Malignant pleural mesothelioma (MPM) is a fatal cancer of the lining of the lungs that has defeated standard therapies for decades. Immune checkpoint inhibitors (ICIs) are revolutionizing cancer treatment, and tumor- specific neoantigens are critical components of the vigorous anti-tumor T cell responses possible from these agents. Emerging clinical data show that ICIs result in meaningful extension of life in half of patients with MPM but are associated with immune-related side effects. There is no reliable biomarker for identifying MPM patients who will respond to ICIs. Such a test would avoid unnecessary toxicity, triage non-responders to potentially more effective treatment, and could even extend long-term survival. Our central hypothesis is that response to PD-1 blockade in MPM can be predicted by a clinically-applicable biomarker of its immunologic organization and requires neoantigen:MHC concordance.

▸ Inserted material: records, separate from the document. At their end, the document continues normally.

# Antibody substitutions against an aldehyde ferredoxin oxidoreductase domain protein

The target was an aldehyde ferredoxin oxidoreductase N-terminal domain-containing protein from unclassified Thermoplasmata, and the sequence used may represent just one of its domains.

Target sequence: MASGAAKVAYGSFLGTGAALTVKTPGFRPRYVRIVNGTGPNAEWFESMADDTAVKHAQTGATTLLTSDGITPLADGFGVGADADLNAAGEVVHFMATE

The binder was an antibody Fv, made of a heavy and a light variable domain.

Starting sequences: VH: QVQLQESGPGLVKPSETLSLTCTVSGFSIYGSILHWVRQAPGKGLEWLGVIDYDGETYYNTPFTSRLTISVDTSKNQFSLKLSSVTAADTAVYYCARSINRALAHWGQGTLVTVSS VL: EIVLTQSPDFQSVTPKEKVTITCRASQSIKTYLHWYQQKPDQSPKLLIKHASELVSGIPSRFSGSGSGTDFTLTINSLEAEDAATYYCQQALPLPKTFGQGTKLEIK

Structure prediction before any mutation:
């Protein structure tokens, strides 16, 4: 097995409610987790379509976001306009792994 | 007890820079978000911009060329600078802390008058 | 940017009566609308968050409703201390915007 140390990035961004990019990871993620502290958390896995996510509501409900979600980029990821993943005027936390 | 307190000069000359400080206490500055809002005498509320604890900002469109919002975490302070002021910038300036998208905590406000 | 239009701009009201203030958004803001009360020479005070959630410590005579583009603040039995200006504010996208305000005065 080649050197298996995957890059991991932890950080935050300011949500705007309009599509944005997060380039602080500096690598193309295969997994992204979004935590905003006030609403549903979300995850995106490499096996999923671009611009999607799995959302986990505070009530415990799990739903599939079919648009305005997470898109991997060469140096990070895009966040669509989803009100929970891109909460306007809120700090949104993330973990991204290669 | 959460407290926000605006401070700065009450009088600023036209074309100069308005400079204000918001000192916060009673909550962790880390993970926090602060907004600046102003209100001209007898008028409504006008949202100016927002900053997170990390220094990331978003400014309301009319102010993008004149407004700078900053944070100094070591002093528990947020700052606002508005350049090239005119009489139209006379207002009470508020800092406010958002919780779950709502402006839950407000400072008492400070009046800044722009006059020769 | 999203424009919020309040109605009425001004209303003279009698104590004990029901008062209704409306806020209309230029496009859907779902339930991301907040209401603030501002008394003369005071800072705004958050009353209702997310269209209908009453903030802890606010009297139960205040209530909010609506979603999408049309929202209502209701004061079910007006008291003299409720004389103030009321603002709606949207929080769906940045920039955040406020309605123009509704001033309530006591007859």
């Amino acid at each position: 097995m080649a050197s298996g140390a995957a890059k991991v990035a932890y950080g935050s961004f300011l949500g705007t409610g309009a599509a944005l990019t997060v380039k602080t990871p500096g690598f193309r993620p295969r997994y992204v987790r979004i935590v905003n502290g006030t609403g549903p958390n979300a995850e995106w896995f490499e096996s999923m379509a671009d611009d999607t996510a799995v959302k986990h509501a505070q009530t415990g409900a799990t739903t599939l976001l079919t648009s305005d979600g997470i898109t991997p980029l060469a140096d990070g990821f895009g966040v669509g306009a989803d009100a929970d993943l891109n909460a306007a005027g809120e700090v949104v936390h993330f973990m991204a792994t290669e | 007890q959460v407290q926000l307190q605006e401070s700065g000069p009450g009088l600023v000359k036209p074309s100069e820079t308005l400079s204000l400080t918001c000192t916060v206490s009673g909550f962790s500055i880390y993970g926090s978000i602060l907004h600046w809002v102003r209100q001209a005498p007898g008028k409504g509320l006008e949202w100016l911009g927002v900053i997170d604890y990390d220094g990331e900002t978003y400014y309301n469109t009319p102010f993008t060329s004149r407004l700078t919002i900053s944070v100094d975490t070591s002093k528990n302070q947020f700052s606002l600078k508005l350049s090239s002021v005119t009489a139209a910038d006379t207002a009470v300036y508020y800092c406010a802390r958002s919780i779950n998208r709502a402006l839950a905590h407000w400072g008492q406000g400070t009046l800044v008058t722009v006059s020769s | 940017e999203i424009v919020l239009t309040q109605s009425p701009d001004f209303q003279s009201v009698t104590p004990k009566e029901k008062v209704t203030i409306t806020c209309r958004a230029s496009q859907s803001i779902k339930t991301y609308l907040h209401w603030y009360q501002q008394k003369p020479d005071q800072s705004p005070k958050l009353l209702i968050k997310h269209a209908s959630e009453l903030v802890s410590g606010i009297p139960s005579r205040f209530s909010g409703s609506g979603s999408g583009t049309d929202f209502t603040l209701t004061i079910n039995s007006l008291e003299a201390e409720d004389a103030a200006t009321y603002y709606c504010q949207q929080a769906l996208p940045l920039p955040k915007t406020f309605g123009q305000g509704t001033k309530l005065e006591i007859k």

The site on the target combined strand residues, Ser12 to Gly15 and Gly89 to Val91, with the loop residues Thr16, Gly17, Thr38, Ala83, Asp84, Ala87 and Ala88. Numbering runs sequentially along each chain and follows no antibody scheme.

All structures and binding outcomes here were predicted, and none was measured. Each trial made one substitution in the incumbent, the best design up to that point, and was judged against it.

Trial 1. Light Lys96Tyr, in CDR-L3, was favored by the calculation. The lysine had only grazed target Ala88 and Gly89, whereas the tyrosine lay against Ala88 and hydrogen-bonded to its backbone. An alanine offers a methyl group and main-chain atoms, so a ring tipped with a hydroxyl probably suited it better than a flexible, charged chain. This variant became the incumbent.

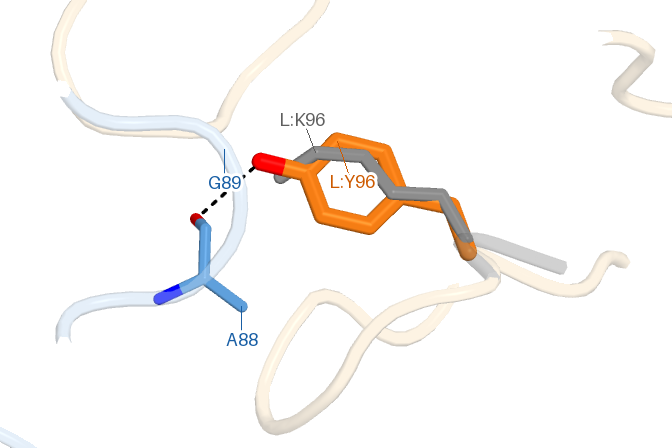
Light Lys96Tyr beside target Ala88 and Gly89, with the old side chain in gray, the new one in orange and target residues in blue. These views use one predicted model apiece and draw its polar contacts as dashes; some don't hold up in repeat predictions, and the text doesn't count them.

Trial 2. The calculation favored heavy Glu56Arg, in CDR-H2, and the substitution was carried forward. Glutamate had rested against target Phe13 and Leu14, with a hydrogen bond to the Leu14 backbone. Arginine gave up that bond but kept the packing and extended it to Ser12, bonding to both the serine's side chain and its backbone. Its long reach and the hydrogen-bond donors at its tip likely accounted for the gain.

In Aim 1, we will apply the high dimensional platforms of time-of-flight mass cytometry (CyTOF) and imaging mass cytometry (IMC) to dissect the cellular networks and immuno-architectural features of MPM that govern response to nivolumab. In Aim 2, we will perform mass spectrometry (MS) on HLA-typed tumors to investigate neoantigen biology and challenge the prevailing biomarker of neoantigen burden. Our results will define core elements of the immunoproteomic structure of MPM and result in the clinical translation of innovative biomarkers expected to directly improve the care of MPM patients. More broadly, completion of this project will advance our understanding of neoantigen biology and of mechanisms of response and resistance to ICIs in human cancer.
This project is currently supported by NIH NCI R37CA248478.